16. The Fifth Trumpet symbolically depicts historic (demonically inspired) efforts to stop and counter the spread of the Gospel. Vast swarms of locust-like hybrid creatures (somewhat similar to mythological Manticores) go around afflicting (deceiving) those who do not have the seal of God on their foreheads. The threatening locust swarm motif harkens to the Old Testament Book of Joel. The fantastical description of the hybrid locusts borrows in part from locally-known Græco-Roman mythology.


17. The Sixth Trumpet symbolically depicts the inexorable worldwide advance of the Gospel of Christ. Christian martyrs/witnesses are likened to another mythological creature — the chimæra, which breathes fire and kills a third of mankind. Two things signal that these creatures are Godly and good, not bad. First, they wear a breast plate that is tricolored, like the breast plate of the High Priest. Second, they breathe out (holy) fire. In the Book of Revelation, exhaling fire is symbolic of preaching the Spirit-inspired Word. To be slain by such fire is actually beneficial. We die to ourselves (to our egos) when we receive the Gospel message.

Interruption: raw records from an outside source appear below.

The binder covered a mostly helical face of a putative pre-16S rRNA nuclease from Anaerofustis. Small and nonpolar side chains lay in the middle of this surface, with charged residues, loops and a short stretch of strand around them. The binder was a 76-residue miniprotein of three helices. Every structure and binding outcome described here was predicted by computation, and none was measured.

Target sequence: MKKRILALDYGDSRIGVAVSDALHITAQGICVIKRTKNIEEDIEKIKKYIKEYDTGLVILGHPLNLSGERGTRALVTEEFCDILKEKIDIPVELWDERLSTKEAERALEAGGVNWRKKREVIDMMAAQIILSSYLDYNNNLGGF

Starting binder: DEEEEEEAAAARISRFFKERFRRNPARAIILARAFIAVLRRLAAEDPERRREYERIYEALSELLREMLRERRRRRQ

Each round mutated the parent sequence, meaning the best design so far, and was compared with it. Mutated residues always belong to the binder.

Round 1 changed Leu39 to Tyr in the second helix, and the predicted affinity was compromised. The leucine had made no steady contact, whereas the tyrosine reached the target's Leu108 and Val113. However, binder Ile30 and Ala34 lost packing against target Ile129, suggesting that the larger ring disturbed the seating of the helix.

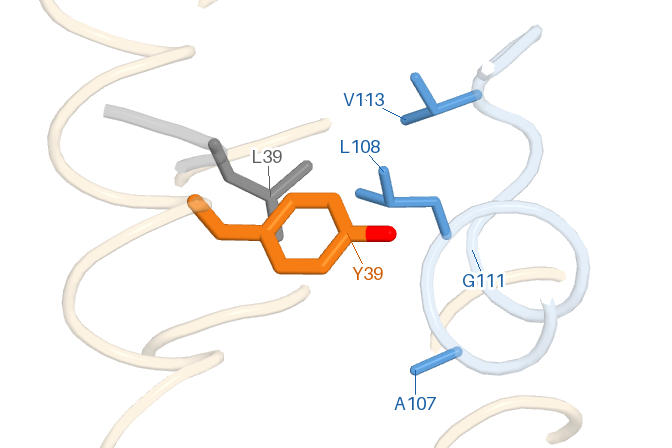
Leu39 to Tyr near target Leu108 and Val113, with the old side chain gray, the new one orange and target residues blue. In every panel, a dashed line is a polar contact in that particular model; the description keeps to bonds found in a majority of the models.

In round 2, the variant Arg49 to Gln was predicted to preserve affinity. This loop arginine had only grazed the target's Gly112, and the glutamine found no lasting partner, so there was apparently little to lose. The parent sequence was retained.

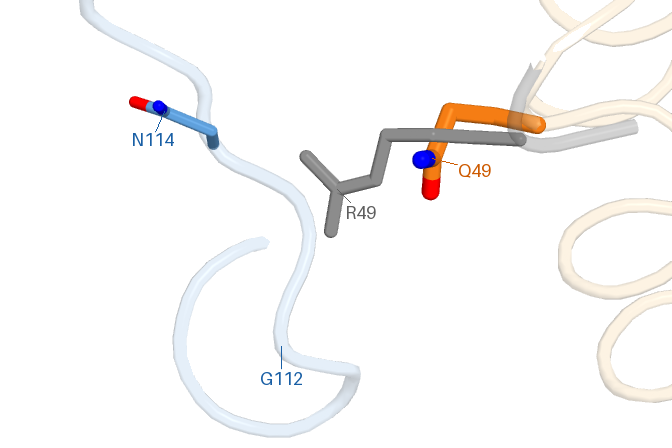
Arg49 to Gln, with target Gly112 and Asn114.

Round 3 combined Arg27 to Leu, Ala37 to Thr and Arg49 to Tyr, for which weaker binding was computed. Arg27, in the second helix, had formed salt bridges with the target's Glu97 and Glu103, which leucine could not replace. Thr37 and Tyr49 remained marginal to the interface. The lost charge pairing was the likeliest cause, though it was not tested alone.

18. The Seventh Trumpet in Revelation 11:15 announces the Second Advent/Eschatological Arrival of Christ and the Rapture of the Church. The Ark of the Covenant in Revelation 11:19 symbolizes Christ reunited with the Church, which has been temporarily raptured/taken from Earth to Heaven.

No, not this ark; it’s just a symbolic shadow of something or someone.

19. To be continued…

2 thoughts on “Eighteen Interpretive Insights

    1. You’re right, Marsha: I do need to further explain many of these points. My goal here with this particular blog-cast was not so much depth but distance. I wanted to cover a whole lot of material, simply because people sometimes ask me to give them the quick and sloppy version. And thank you for the compliment, but I worry about being told that I’m smart. If possible, I want to present the teaching of the Bible reliably and accurately, no matter how I come across. Sometimes sounding overly intellectual turns people away. I want to demonstrate that I know what I’m talking about, without coming across as too heady.